▶ [SUPPLIED RECORDS]
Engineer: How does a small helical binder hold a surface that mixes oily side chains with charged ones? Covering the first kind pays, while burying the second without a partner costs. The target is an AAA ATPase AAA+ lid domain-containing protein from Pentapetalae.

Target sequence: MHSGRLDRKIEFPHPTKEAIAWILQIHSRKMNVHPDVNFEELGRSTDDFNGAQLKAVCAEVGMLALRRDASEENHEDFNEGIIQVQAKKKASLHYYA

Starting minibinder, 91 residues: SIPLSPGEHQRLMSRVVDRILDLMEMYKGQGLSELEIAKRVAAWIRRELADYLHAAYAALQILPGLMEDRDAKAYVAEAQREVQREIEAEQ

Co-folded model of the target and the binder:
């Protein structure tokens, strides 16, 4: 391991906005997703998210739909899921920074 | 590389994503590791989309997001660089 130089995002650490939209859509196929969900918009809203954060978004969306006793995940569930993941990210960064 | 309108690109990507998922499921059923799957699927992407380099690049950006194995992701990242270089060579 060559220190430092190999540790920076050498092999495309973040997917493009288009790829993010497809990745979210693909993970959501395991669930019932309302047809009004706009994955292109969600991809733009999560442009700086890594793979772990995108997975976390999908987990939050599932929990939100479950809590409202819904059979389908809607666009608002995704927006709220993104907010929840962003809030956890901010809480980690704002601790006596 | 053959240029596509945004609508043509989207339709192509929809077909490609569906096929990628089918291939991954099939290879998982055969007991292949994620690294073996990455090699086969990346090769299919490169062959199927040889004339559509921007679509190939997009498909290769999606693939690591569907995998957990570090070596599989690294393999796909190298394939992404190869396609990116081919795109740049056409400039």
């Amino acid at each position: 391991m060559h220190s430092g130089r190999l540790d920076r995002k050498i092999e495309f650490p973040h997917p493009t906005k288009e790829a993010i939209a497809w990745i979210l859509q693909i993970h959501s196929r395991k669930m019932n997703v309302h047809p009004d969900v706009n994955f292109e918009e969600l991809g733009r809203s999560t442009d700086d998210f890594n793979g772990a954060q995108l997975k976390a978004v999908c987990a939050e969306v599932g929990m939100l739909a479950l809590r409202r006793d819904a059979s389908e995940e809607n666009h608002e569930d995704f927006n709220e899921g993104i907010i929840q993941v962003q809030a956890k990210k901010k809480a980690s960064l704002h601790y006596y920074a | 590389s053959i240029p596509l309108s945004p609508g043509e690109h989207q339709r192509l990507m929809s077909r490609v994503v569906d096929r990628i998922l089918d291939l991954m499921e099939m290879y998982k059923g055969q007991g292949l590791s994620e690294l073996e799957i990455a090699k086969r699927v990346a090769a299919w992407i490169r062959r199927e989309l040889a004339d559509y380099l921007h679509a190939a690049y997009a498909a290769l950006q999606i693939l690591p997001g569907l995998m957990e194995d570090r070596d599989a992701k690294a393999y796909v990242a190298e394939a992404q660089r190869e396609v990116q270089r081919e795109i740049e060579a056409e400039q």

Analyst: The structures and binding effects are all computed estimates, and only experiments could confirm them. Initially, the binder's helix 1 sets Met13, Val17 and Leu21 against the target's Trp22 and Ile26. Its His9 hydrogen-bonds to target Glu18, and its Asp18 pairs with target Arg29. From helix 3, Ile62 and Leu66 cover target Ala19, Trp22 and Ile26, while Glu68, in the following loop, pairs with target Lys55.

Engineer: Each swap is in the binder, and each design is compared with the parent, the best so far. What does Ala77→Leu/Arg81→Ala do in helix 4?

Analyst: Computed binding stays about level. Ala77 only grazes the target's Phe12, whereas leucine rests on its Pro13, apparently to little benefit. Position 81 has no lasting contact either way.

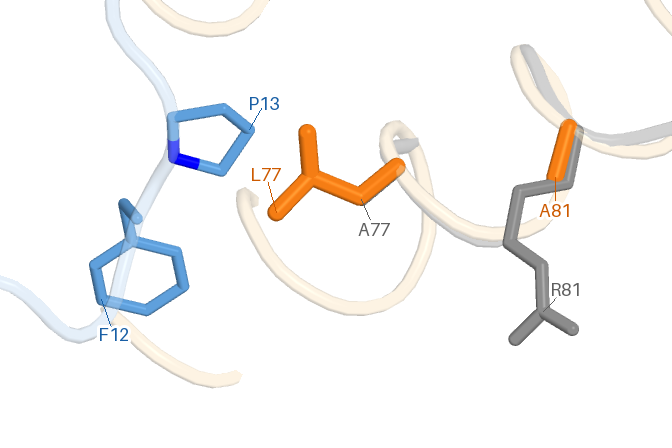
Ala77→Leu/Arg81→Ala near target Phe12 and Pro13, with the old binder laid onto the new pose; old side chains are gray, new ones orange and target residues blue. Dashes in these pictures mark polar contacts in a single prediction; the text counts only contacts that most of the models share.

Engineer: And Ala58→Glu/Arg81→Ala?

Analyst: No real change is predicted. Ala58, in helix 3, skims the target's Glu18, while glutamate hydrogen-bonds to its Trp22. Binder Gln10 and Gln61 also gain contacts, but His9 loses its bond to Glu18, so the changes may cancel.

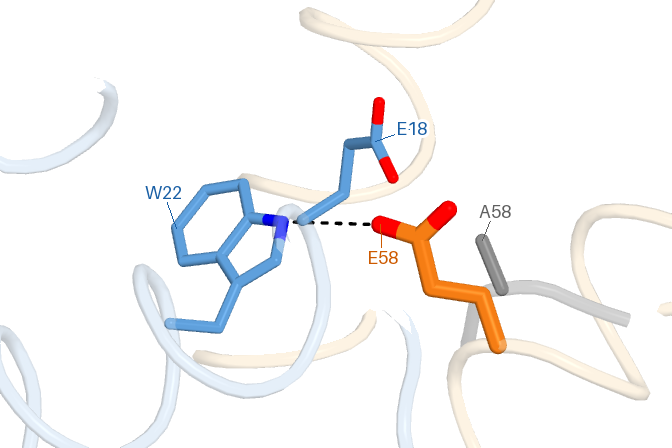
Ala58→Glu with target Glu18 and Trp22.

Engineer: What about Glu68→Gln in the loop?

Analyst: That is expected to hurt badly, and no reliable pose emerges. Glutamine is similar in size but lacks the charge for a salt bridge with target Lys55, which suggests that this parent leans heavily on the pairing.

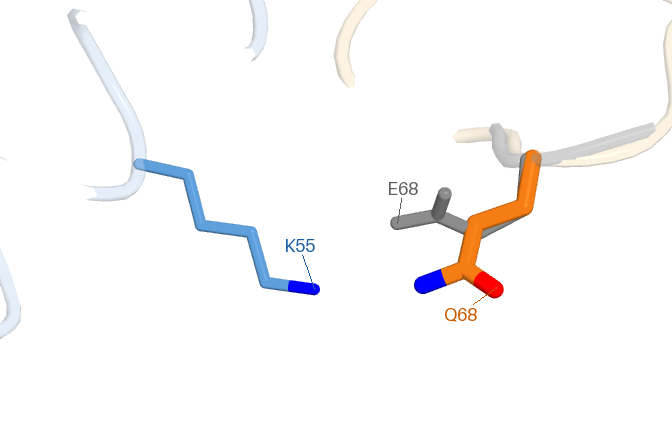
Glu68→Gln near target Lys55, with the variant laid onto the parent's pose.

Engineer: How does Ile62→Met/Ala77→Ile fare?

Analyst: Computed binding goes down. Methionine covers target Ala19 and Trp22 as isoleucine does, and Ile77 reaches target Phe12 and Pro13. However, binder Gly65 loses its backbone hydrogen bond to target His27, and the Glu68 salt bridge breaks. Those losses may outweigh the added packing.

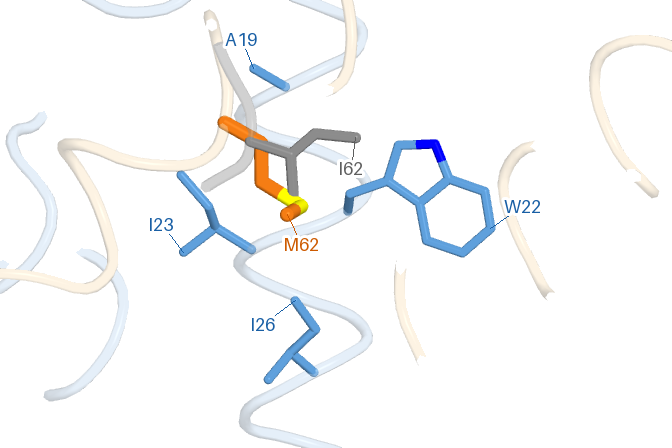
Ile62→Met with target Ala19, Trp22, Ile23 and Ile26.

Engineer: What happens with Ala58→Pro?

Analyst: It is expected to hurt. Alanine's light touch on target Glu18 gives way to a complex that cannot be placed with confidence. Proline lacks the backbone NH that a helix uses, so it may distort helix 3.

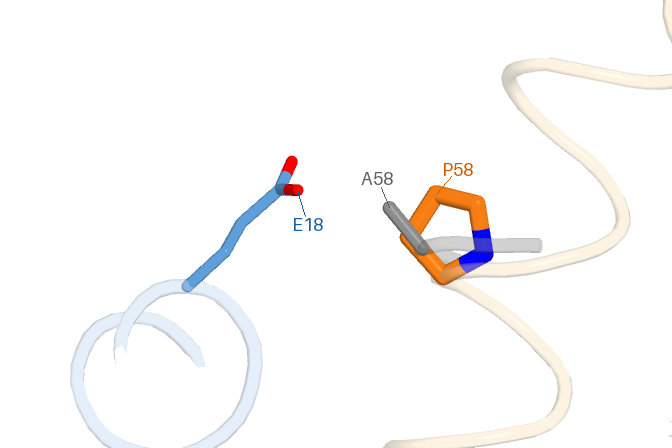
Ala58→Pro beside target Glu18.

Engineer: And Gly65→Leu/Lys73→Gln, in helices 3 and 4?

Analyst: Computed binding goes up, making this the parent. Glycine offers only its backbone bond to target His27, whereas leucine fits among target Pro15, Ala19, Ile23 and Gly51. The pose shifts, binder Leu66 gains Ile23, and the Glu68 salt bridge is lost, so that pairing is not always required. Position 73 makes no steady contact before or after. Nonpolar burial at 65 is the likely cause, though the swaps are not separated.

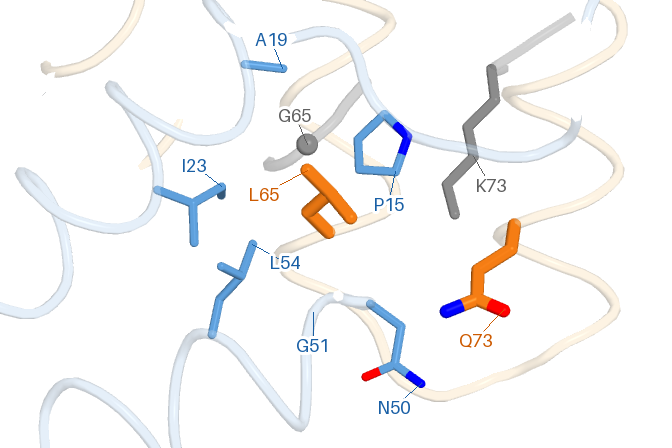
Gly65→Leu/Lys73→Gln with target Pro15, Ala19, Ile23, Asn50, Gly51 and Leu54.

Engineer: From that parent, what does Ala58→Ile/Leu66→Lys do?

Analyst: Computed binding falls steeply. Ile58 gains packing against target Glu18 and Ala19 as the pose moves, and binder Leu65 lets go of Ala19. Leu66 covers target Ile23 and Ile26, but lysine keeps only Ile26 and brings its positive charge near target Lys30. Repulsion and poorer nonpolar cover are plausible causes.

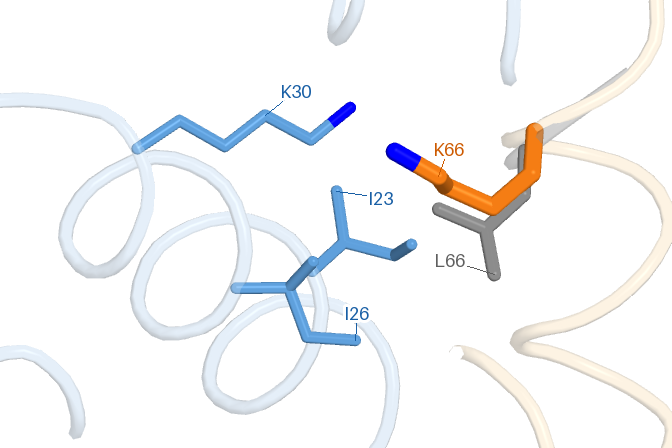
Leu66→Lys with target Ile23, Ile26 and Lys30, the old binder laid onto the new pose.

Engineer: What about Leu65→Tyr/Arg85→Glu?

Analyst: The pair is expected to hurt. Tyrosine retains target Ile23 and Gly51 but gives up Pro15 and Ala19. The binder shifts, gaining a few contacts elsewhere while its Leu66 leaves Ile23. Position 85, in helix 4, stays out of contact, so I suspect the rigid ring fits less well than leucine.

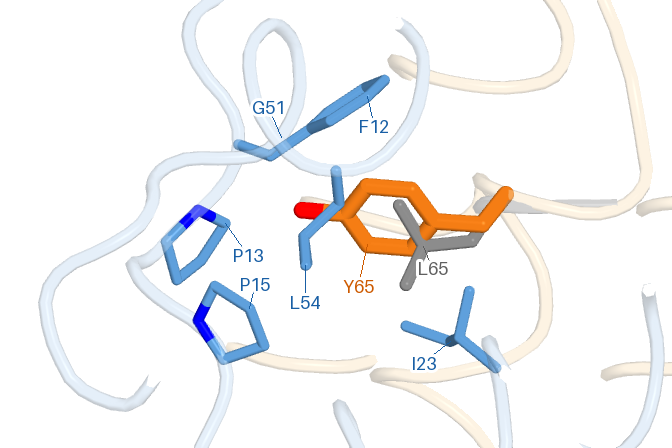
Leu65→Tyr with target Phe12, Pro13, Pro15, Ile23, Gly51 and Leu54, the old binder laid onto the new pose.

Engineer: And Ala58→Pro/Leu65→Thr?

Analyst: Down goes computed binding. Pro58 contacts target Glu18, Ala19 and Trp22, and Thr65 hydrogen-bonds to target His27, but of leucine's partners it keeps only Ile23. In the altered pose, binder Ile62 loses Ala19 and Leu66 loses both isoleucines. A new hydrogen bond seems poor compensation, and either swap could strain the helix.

▶ [PROBLEM]
For the string "about", find every line of the material that contains it, and copy each one.

▶ [EXERCISE SOLUTION]
Analyst: Computed binding stays about level. Ala77 only grazes the target's Phe12, whereas leucine rests on its Pro13, apparently to little benefit. Position 81 has no lasting contact either way.
Engineer: What about Glu68→Gln in the loop?
Engineer: What about Leu65→Tyr/Arg85→Glu?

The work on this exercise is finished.